OUR REQUESTS: Each person is called upon to make precise choices leading to real cooperation and to the rejection of the paradigm implying huge economical and social gaps inside countries and between different countries; the uncontrolled exploiting of natural resources: imperial, colonial and patriarchal policies; the use of war as a mean of solving controversies between nations. For these reasons, we believe that, during the G8 meeting, Genoa should be transformed into the meeting-place of the human rights movements; asserting, first of all, equal rights for all men and women: beginning with the right to a dignified life, to freedom of speech, of expression, of movement, opposing the globalisation of rights to the globalisation of finance and trade. In particular, we demand:
The enforcement of the fundamental regulations as defined by the International Labour Organisation against all forms of exploitation of workers, or of child labour;
The drawing up and the enforcement of policies allowing the free circulation of people, ensuring the right of asylum for refugees and the abolition of "centres of temporary reception" and to the social and political regularisation of immigrants, granting them full civil and social rights;
The reform of international organisations and institutions such as the WTO, IMF and the World Bank, leading to profound reflections on the role of these organisations, in order to submit them to international democratic control;
The revival of the role of the UN, as the highest expression of the democratic and cooperative collaboration of peoples; the reform of its decisional procedures in order to equally involve all its members;
The enforcement of multilateral agreements regarding the environment, development, health, work and human rights which must have priority over trade agreements, and chiefly over the WTO and its decisions;
The prohibition to patent life or any form of fundamental human knowledge;
The enforcement of the precaution principle, as defined in the 1992 world meeting on environment in Rio de Janeiro and reiterated in 1999 at the international conference on biodiversity in Montreal; we call for a ban on the free use and release in the environment of genetically modified organisms;
The active commitment for the immediate abolition of the bilateral debts and for the abolition of the multilateral debt for the poorest nations;
To fight against financial speculation, even through imposing a tax (e.g. the Tobin Tax) that requires limited withdrawal of money for all financial transactions; and to invest the money thus obtained in local and international projects of development and occupational support;
The substitution of military forces for the resolution of conflicts with the institution and the strengthening of structures and organisms of popular diplomacy, of conflict prevention, mediation and unarmed interposition.

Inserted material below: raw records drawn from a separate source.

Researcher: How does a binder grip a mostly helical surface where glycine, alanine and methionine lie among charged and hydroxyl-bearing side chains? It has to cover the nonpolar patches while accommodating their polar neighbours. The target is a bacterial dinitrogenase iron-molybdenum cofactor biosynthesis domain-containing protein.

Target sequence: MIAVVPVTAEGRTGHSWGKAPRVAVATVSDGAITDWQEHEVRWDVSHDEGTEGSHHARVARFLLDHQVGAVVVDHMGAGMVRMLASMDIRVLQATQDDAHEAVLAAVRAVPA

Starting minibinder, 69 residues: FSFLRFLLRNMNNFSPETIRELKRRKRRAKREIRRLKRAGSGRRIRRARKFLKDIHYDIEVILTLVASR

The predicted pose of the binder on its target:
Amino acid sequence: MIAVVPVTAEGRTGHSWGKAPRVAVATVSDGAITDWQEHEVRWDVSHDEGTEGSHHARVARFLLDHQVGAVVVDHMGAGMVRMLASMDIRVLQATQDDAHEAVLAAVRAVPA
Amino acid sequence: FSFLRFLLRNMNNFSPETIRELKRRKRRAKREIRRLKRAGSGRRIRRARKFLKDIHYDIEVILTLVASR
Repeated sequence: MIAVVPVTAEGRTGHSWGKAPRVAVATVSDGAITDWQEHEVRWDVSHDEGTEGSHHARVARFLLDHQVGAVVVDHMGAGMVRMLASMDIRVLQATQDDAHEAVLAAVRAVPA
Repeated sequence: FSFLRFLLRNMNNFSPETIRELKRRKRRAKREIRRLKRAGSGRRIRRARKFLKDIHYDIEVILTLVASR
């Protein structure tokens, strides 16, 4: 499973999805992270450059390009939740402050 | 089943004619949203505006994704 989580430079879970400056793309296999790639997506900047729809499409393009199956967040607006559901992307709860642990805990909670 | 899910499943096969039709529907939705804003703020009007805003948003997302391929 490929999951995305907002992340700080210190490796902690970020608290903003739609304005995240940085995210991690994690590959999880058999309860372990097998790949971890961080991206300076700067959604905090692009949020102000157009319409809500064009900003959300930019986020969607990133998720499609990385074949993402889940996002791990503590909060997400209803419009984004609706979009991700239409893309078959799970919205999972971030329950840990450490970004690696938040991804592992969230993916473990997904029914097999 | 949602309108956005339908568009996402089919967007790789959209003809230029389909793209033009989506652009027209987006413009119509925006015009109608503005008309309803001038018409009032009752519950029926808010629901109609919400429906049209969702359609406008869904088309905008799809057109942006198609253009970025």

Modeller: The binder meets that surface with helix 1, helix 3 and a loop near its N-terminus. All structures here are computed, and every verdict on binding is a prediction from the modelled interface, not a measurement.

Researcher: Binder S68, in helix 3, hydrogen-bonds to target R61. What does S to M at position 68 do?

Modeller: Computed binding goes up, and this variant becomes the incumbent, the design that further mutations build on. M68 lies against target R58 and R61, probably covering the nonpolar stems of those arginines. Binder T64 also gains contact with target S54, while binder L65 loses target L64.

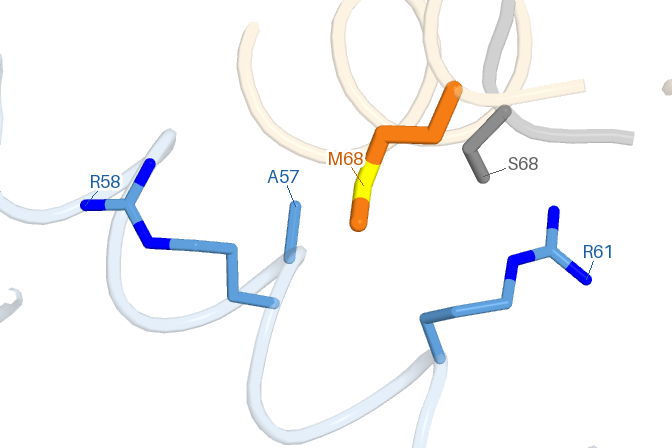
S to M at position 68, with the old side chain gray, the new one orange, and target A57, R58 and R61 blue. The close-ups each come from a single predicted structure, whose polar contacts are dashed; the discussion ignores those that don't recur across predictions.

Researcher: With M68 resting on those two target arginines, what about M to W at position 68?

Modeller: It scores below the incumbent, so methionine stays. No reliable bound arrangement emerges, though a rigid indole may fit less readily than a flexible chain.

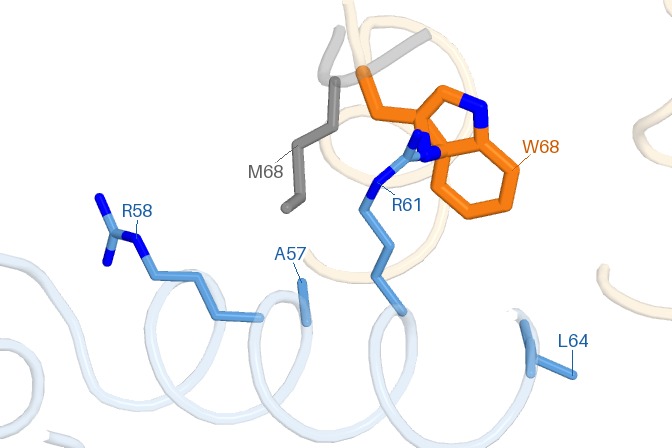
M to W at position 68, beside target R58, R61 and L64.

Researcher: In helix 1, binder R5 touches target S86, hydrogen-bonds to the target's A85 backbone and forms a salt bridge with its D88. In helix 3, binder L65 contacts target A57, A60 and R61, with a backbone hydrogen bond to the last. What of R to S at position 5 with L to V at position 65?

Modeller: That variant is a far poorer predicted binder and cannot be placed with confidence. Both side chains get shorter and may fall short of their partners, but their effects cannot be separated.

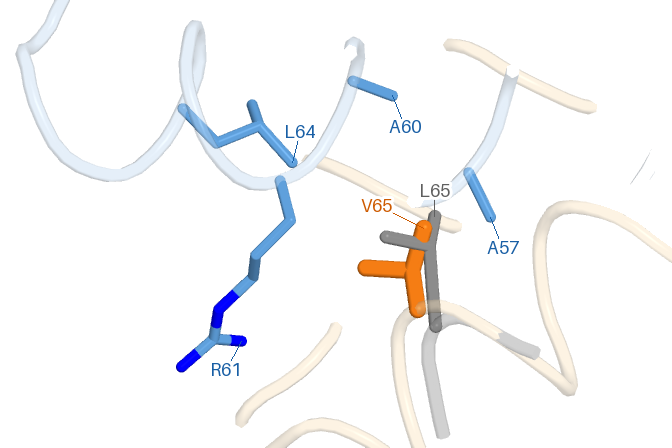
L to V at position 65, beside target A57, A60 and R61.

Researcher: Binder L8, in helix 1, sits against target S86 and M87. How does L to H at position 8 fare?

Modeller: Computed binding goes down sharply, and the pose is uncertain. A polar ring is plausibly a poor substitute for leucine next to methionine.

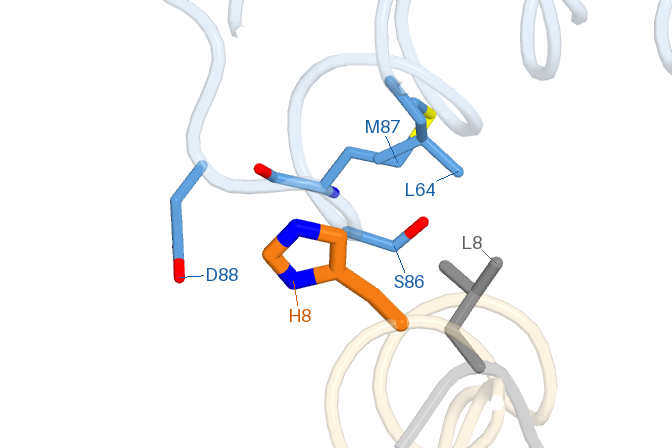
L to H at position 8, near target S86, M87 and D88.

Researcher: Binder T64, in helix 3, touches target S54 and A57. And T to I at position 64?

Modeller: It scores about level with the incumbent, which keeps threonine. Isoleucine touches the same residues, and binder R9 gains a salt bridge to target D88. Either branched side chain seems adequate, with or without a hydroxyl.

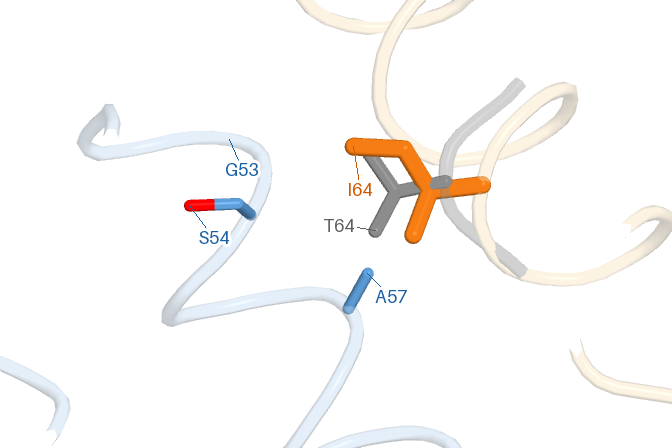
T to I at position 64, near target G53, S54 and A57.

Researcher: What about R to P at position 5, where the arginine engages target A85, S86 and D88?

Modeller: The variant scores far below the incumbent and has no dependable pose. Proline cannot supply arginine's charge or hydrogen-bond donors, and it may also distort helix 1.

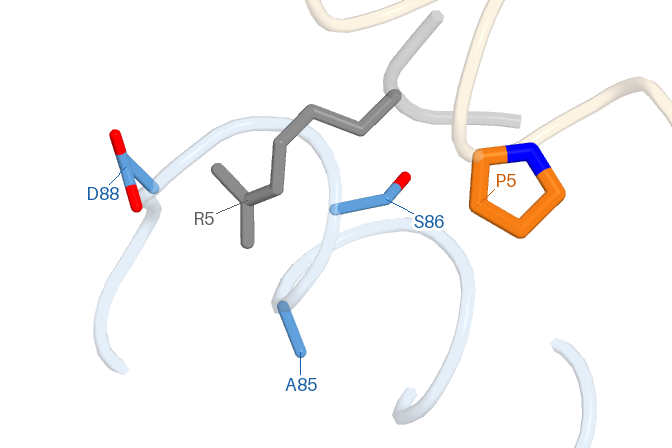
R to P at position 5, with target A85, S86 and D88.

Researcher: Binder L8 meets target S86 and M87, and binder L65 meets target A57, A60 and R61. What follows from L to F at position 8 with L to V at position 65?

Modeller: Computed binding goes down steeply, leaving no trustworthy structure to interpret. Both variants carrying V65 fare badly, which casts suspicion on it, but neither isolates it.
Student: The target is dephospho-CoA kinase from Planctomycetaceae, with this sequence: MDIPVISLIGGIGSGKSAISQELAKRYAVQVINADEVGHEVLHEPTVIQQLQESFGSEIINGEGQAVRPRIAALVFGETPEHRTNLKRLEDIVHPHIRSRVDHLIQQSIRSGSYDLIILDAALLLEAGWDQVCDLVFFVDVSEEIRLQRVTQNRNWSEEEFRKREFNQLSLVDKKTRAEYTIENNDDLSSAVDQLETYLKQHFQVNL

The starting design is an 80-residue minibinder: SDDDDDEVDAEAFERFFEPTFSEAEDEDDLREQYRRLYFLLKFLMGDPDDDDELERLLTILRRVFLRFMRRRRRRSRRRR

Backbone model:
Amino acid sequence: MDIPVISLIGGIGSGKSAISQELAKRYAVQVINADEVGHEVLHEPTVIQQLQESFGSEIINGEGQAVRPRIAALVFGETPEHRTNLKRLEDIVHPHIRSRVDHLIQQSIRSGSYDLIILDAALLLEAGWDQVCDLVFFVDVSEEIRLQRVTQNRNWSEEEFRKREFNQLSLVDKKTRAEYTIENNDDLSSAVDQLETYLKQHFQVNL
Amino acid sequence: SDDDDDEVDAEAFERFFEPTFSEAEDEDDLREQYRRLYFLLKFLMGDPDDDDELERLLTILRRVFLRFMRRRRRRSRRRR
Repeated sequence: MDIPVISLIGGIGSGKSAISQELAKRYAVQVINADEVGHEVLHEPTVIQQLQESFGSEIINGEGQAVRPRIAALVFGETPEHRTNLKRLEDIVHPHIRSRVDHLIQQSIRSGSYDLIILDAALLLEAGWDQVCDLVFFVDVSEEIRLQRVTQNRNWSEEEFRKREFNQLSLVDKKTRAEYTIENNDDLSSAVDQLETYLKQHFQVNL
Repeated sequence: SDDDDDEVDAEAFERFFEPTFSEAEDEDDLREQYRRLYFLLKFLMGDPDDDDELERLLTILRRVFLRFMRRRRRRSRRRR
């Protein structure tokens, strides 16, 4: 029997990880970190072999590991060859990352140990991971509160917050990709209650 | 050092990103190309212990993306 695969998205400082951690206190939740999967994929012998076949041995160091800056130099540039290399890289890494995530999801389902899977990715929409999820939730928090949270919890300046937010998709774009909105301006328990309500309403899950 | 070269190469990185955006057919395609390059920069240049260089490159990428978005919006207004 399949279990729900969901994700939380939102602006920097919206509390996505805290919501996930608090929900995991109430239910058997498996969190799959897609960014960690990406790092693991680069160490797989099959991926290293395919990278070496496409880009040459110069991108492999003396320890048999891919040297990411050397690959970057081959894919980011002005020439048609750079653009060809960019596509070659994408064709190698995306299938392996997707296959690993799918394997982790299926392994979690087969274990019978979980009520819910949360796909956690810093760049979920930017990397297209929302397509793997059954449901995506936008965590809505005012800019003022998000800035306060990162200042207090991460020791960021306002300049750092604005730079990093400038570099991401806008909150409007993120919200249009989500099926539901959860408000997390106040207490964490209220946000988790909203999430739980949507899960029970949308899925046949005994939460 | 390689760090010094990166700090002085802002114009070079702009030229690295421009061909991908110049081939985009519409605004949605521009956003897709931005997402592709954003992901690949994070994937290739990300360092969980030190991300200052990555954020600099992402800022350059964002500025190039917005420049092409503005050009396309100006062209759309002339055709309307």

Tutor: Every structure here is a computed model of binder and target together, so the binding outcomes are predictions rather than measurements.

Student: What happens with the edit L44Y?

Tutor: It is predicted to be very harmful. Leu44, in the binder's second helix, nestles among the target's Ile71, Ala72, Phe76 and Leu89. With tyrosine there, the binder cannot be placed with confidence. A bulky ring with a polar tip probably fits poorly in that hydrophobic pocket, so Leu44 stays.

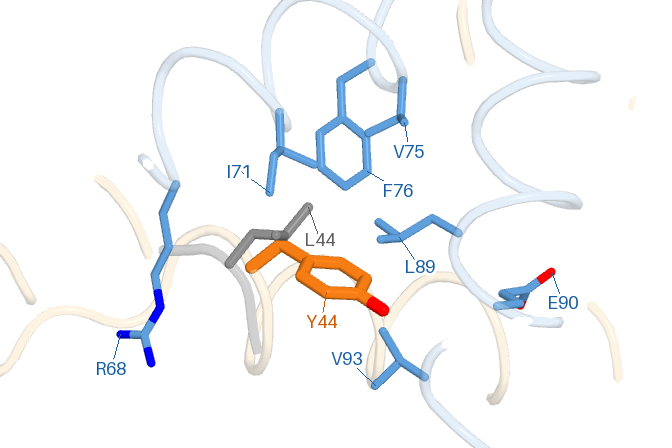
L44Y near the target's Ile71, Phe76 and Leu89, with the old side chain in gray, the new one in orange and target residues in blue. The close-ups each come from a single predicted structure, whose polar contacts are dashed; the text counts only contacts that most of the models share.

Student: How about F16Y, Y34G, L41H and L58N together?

The Anti-G8 network is determined to fight against the "masters" of the planet by means of massive non-violent direct action, through:
Non-violent but determined street action aimed at blocking the G8 summit and at assuring world media coverage of our demands and of our network.
Massive independent information about the G8, and on the consequences that the G8 meeting will have on the city of Genoa, involving as many citizens and local organisations as possible in our protest and in our actions.